- Flag
- Country: Ethiopia
- Region: Amhara
- Zone: South Wollo

Area
- • Total: 1,437.30 km^{2} (554.94 sq mi)

Population (2012 est.)
- • Total: 156,940
- • Density: 109.19/km^{2} (282.80/sq mi)

= Mehal Sayint =

Mehal Sayint (Amharic: መኻል ሣይንት)s one of the woredas in the Amhara Region of Ethiopia. It is named after the historic district of Sayint. Part of the Debub Wollo Zone, Mehal Sayint is bordered on the south by Debre Sina, and on the north and east by Sayint. Mehal Sayint was separated from Sayint.

==Demographics==
A 2012 estimate puts the population at 156,940. This gives a population density of 109.19 people per square kilometer (282.80 people per square mile), given its area of 1,473.30 square kilometers (554.94 square miles), much lower than the South Wollo Zone average of 161.49 people per square kilometer (418.56 people per square mile).

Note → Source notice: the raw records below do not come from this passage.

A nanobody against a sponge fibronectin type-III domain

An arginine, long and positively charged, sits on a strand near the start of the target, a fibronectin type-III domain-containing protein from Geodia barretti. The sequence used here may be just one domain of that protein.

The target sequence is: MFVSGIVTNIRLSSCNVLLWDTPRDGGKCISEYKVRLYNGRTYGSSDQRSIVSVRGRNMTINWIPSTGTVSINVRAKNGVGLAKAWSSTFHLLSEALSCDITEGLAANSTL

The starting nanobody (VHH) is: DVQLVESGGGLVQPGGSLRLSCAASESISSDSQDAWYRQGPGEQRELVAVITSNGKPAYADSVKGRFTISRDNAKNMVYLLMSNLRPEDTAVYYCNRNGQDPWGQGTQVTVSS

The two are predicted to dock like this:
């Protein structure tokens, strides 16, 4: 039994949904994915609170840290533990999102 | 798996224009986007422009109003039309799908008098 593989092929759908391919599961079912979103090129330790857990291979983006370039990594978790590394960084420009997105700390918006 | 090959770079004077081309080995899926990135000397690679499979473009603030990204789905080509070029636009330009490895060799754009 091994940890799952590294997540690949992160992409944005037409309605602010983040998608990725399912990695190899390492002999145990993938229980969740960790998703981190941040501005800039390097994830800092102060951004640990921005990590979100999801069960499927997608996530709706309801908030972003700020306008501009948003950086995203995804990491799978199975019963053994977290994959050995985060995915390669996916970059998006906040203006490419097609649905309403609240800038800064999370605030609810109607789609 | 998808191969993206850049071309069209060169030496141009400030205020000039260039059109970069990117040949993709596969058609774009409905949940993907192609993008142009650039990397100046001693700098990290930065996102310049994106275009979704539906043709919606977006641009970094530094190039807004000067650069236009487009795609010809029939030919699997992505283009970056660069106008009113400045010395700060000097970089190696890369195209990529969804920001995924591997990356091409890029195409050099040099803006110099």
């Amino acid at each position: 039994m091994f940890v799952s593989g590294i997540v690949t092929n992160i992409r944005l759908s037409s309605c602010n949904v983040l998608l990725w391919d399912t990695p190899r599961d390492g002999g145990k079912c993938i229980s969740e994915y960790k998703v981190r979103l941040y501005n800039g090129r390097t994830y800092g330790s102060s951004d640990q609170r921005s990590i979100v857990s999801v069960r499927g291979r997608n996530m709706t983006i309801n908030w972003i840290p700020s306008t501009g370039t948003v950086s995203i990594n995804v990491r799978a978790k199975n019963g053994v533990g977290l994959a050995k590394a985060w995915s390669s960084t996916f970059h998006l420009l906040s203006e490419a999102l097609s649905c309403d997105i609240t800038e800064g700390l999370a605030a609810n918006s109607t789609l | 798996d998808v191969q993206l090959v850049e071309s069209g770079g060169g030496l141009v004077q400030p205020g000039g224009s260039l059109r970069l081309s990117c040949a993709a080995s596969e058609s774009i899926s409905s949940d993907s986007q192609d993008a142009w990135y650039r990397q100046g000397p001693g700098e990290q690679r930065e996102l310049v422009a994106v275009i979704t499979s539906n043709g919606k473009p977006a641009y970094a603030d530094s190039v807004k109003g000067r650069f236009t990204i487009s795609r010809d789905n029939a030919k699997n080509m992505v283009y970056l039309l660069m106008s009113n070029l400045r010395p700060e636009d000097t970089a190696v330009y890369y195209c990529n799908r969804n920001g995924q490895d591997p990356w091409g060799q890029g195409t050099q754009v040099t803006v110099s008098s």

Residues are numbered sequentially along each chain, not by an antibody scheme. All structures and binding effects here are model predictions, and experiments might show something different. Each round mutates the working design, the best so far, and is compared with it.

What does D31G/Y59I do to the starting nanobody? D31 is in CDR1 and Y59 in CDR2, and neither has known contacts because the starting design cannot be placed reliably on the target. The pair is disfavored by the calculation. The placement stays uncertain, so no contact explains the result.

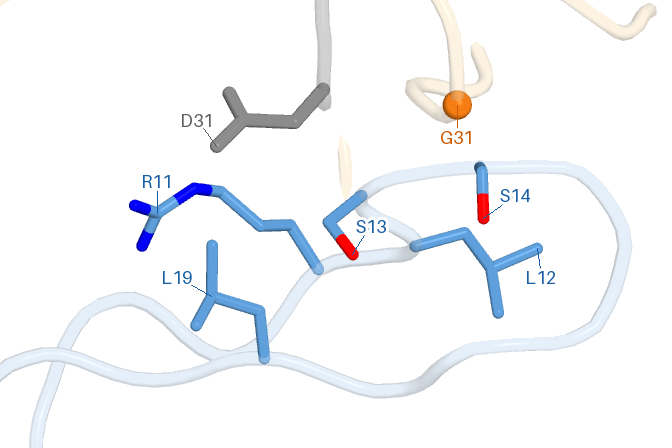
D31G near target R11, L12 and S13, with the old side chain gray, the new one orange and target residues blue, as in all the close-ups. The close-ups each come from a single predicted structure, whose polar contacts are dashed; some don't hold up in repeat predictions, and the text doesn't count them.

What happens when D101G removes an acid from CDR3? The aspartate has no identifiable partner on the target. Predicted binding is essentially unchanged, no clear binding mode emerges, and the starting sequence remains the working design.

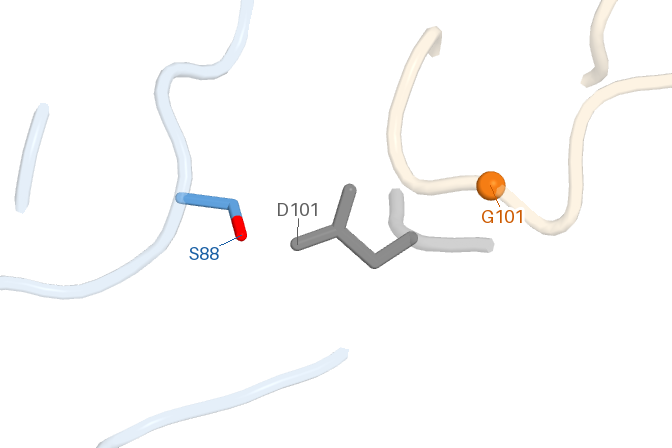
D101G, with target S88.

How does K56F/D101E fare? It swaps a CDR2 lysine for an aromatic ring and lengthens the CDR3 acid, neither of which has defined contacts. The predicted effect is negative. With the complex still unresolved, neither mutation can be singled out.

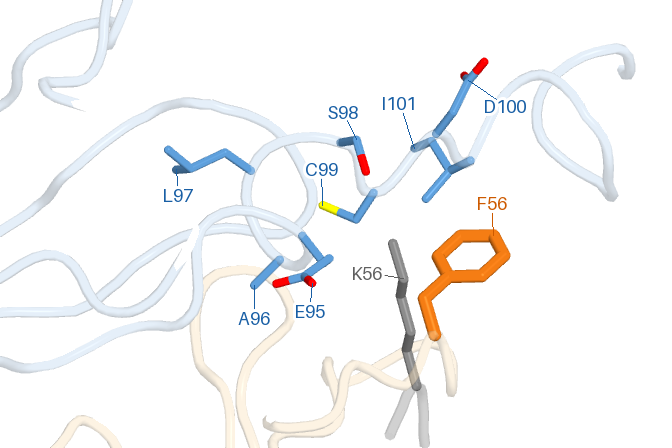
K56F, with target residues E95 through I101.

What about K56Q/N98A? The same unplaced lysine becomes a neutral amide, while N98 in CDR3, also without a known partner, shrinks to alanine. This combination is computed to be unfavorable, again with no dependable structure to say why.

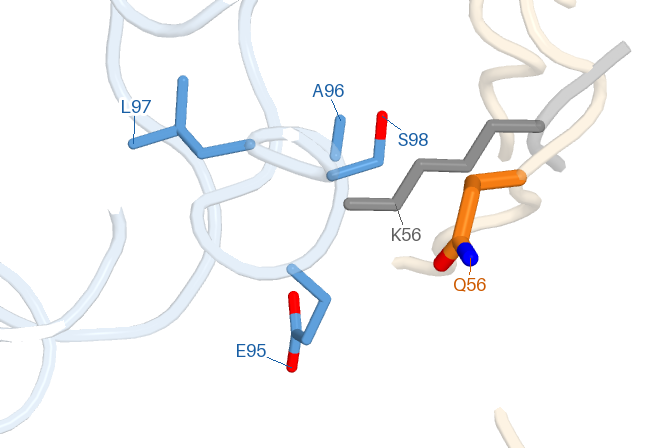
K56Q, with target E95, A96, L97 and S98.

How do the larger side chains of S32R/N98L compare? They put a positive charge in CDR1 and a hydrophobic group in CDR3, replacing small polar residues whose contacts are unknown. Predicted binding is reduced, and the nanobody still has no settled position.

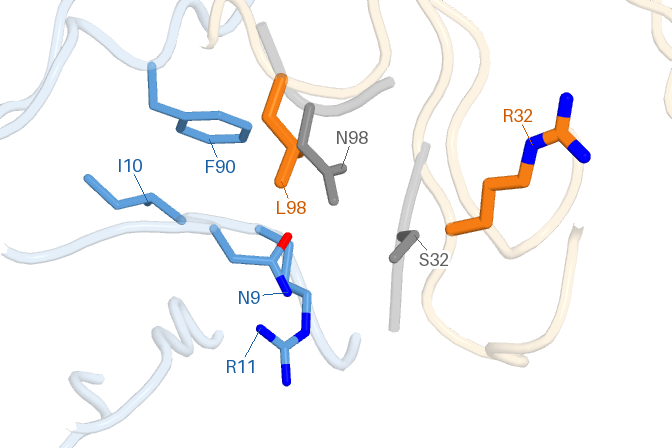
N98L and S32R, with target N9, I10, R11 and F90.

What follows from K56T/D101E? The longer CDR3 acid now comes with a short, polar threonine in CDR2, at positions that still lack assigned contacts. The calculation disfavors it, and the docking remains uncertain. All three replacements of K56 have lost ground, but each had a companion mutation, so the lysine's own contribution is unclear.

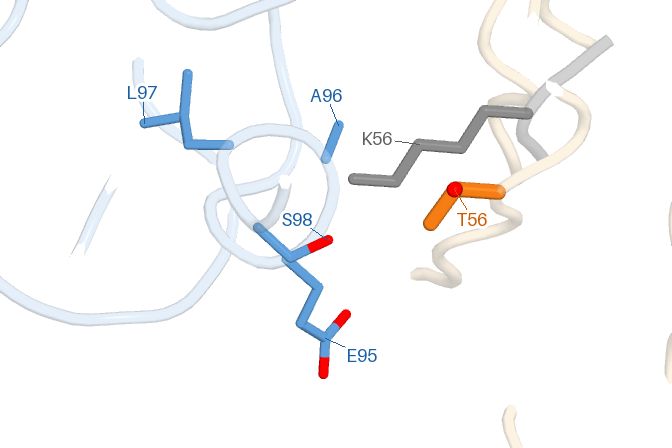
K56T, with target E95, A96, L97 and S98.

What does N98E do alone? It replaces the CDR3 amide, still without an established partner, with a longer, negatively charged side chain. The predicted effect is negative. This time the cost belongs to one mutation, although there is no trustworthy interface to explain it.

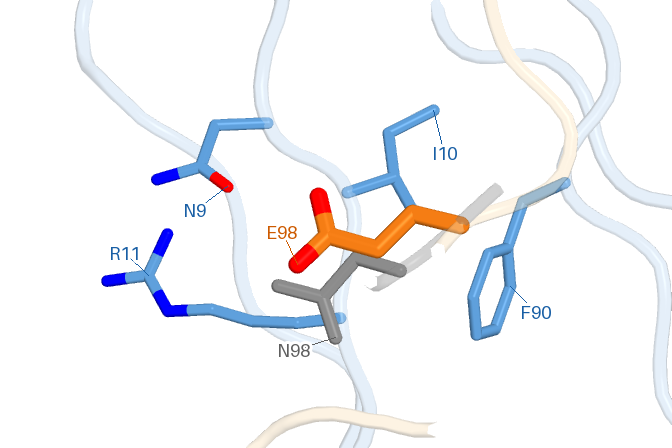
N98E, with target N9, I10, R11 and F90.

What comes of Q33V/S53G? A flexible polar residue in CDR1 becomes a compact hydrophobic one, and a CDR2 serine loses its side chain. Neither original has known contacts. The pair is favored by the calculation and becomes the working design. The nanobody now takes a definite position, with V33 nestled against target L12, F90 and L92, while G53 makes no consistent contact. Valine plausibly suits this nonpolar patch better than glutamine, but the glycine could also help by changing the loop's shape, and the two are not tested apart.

Based on the 2007 national census conducted by the Central Statistical Agency of Ethiopia (CSA), this woreda has a total population of 73,432, of whom 36,369 are men and 37,063 women. The majority of the inhabitants said they practiced Ethiopian Orthodox Christianity, with 96.19% reporting that as their religion, while 3.79% of the population were Muslim.